_Task to carry out_
The response must contain every line below in which "from" appears.

_Records for the exercise_
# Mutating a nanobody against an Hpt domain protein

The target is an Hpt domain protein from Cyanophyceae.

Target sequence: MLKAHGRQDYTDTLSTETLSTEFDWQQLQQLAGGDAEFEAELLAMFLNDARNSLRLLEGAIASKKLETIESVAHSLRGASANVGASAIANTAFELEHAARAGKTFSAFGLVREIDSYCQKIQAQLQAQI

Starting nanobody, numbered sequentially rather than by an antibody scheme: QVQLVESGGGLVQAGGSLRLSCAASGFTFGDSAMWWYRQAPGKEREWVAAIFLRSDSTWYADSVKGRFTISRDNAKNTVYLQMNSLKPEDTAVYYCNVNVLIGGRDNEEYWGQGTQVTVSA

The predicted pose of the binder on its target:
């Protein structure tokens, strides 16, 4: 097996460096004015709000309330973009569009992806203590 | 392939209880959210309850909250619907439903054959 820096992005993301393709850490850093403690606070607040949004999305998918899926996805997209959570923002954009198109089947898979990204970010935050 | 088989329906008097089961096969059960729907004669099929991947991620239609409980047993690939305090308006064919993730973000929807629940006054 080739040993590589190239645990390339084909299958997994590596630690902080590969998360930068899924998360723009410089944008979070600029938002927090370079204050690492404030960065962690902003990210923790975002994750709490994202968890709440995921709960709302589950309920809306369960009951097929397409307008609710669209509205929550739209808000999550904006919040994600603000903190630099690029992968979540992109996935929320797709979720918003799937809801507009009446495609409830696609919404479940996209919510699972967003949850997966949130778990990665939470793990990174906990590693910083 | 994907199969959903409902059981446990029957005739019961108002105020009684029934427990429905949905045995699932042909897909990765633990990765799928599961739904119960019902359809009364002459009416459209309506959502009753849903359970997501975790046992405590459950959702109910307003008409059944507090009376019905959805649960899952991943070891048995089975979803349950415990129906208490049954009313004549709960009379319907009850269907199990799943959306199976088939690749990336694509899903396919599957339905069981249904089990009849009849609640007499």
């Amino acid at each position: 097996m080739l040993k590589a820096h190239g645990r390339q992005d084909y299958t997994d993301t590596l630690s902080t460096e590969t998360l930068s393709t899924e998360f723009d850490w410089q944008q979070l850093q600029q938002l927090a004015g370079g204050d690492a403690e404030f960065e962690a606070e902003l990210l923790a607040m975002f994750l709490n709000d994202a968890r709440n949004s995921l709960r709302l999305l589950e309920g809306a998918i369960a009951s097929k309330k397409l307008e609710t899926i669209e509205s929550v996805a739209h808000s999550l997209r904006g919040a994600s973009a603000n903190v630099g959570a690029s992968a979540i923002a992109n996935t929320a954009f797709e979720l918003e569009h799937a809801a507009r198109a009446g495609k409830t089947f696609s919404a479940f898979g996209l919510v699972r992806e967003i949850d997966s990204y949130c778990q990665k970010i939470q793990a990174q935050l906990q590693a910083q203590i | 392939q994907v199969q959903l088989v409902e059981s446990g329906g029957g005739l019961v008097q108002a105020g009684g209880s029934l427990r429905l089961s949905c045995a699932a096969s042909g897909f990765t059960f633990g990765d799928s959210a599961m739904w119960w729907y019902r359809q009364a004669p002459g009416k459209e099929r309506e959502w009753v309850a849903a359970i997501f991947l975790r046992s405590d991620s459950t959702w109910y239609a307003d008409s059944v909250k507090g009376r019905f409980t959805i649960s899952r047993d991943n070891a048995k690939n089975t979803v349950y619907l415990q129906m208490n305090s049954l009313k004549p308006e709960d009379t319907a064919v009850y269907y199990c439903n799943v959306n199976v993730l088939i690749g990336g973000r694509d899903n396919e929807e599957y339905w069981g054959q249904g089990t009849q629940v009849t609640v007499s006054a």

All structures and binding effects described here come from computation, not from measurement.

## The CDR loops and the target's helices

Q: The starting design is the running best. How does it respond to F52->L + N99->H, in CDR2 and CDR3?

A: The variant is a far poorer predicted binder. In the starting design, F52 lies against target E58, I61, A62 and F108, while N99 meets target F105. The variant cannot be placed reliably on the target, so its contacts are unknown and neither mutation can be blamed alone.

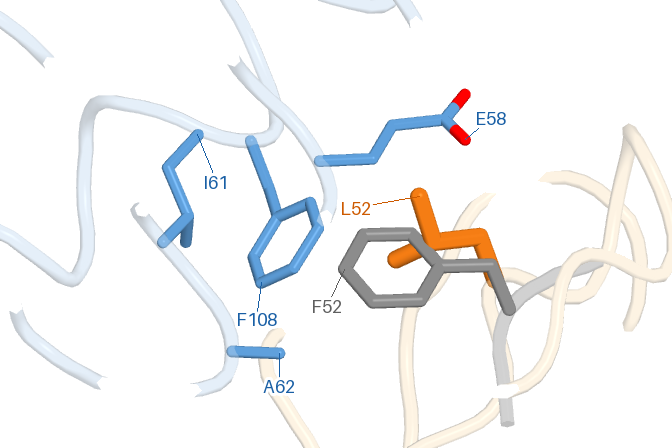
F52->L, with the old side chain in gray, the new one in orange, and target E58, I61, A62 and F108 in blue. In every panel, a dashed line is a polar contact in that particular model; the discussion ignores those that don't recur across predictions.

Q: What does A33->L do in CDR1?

_Response box_
The target is an Hpt domain protein from Cyanophyceae.
All structures and binding effects described here come from computation, not from measurement.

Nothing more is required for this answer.